第五十三章 親人還是情人?

依謠看著麵前被綁的六個人,質問著桃鶴君:“你是如何抓住他們的?”

“誰讓他們到處亂闖!是他們自己觸碰了我為西王母設計的機關。被我的桃陣帶進來的。”桃鶴君很是得意地看著自己的傑作。

“你還為西王母埋下了機關?”

“那當然!”桃鶴君嗤笑了一聲,“那瘋婆娘把我關起來,我也得為她來訪準備準備驚喜啊!沒想到,就這一會兒,居然有這麽多好玩意兒來陪我玩……”

“你想怎麽玩?”依謠堅定地望著他。

“這個,你一會兒就知道了。”桃鶴君劍指一揮,無數條桃枝迅速生長出來,拽著依謠四肢,就牢牢地把她固定在了一旁的岩壁上。依謠嚐試掙紮了幾次,卻發現自己越用勁,桃枝捆得越緊。手腕和腳腕又被勒出了新的傷痕。

“瞧瞧,別說桃鶴君我不懂得憐香惜玉。這個西王母打翻醋壇子,竟也不給我送個女人進來,害得我哄女孩的手法都生疏了……”桃鶴君一麵說著,一麵撫摸著依謠的臉頰,依謠隻得拚命的亂躲。桃鶴君卻忽然一手鉗製住了她的下顎,死死扳著她的臉說著:“你就死心留著這裏孝敬我得了,我這樣玉樹臨風的,也不會虧待了你!現在,你就給我睜大眼睛看著,我是如何玩死你的夥伴的!”

“你敢!”依謠嘟著嘴,支支吾吾地說著。

“拭目以待吧!美人兒……”

桃鶴君麵若桃花,眼如狡狐。明明是一個笑,卻猶如讓人跌入萬丈深淵。

“今兒有美人相伴,我們就玩玩簡單的遊戲。”桃鶴君撤開了罩力,徑直走到六人麵前說道,“我輪流和你們每人玩一局,每局輸的人必須按照對方所說的去做,如何?你們沉默不語,我就當答應了?”

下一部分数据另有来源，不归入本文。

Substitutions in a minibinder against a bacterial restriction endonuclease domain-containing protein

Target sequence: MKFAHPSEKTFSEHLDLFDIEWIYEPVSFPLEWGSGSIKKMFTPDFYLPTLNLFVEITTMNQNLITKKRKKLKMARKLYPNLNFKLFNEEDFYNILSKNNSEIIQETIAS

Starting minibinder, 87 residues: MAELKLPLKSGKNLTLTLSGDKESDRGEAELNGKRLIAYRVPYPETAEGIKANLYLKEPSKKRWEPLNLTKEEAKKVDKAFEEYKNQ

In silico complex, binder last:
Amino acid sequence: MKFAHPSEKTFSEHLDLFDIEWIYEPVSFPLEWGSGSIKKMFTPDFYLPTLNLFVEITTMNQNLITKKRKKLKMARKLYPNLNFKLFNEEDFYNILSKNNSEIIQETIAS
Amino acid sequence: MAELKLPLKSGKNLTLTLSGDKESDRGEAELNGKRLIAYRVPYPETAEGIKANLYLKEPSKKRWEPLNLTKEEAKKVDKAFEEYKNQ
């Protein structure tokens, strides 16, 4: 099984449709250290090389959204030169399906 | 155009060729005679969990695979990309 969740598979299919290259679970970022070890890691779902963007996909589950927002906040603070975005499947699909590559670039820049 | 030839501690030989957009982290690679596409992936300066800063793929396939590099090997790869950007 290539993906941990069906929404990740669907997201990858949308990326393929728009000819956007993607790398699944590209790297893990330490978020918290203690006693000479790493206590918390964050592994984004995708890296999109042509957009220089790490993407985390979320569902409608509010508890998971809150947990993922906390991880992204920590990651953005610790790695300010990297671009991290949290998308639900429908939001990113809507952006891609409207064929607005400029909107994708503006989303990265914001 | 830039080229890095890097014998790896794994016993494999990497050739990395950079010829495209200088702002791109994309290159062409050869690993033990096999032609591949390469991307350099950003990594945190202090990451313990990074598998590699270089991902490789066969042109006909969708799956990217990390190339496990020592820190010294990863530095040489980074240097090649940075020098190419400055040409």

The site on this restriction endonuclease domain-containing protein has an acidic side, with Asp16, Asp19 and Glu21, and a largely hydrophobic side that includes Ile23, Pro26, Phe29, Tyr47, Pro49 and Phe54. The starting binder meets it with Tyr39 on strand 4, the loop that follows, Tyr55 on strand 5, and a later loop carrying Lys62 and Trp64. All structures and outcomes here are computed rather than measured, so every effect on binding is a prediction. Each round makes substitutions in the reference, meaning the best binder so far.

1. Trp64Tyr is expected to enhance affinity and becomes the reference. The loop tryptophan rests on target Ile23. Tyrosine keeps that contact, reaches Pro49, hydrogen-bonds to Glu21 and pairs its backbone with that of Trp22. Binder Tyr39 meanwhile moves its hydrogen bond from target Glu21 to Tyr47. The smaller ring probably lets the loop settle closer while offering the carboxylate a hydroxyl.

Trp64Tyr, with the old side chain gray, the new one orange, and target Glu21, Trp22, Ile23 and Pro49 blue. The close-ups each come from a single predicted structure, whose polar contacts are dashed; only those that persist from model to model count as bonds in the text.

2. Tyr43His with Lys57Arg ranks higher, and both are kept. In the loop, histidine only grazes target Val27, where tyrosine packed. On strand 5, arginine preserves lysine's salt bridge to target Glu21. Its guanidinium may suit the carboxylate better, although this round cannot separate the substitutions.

“卑鄙!”依謠的聲音在桃鶴君身後遙遙響起,桃鶴君隻是一笑,頭也未回,並不在意。

“第一局,我就和你玩。”桃鶴君抬起骨節分明的右手,指著檮杌。可是突然間,桃鶴君左側的岩壁上憑空出現眾多桃枝,好像還在拉扯著什麽人,眾人紛紛擔憂地望了過去。桃鶴君卻是滿眼的笑意。

“今天的魚兒這麽多啊!不知道我可愛的桃陣又給我逮了些什麽獵物回來?”

說話間,桃枝越堆越多,慢慢地就能看出一個人的身影。當多餘的桃枝撤去,隻剩捆綁四肢的桃枝時,眾人倒吸一口冷氣。

“二哥!二哥你來幹什麽啊?”依謠顧不上四肢,掙紮就朝窮蟬大喊著。檮杌死瞪地著眼珠,身子不停地前傾,嘴巴跟著無奈又無聲地張合著。

窮蟬吐了一口包在口裏的稠血,才抬起頭說道:“你們都來了,我不該來嗎?”

“該來該來!人越多越好玩。”桃鶴君眉開眼笑地打量著窮蟬,“不如我們就從你開始吧?誰輸了,誰就按照贏的那方所說的去做。”

“比什麽?”

桃鶴君揮手解開了窮蟬,說著:“比你最拿手的。你拿手什麽,我們就比什麽。”

窮蟬順勢踉蹌了幾步,站穩後看著桃鶴君,徐徐說道:“射箭。”

“好啊!”桃鶴君雙手一拍,桃枝就帶著依謠漂浮到二人十丈開外的地方,麵對著眾人。窮蟬頓時手心裏冒出了冷汗,摩拳擦掌地對桃鶴君說道:“你讓我妹妹當靶子?”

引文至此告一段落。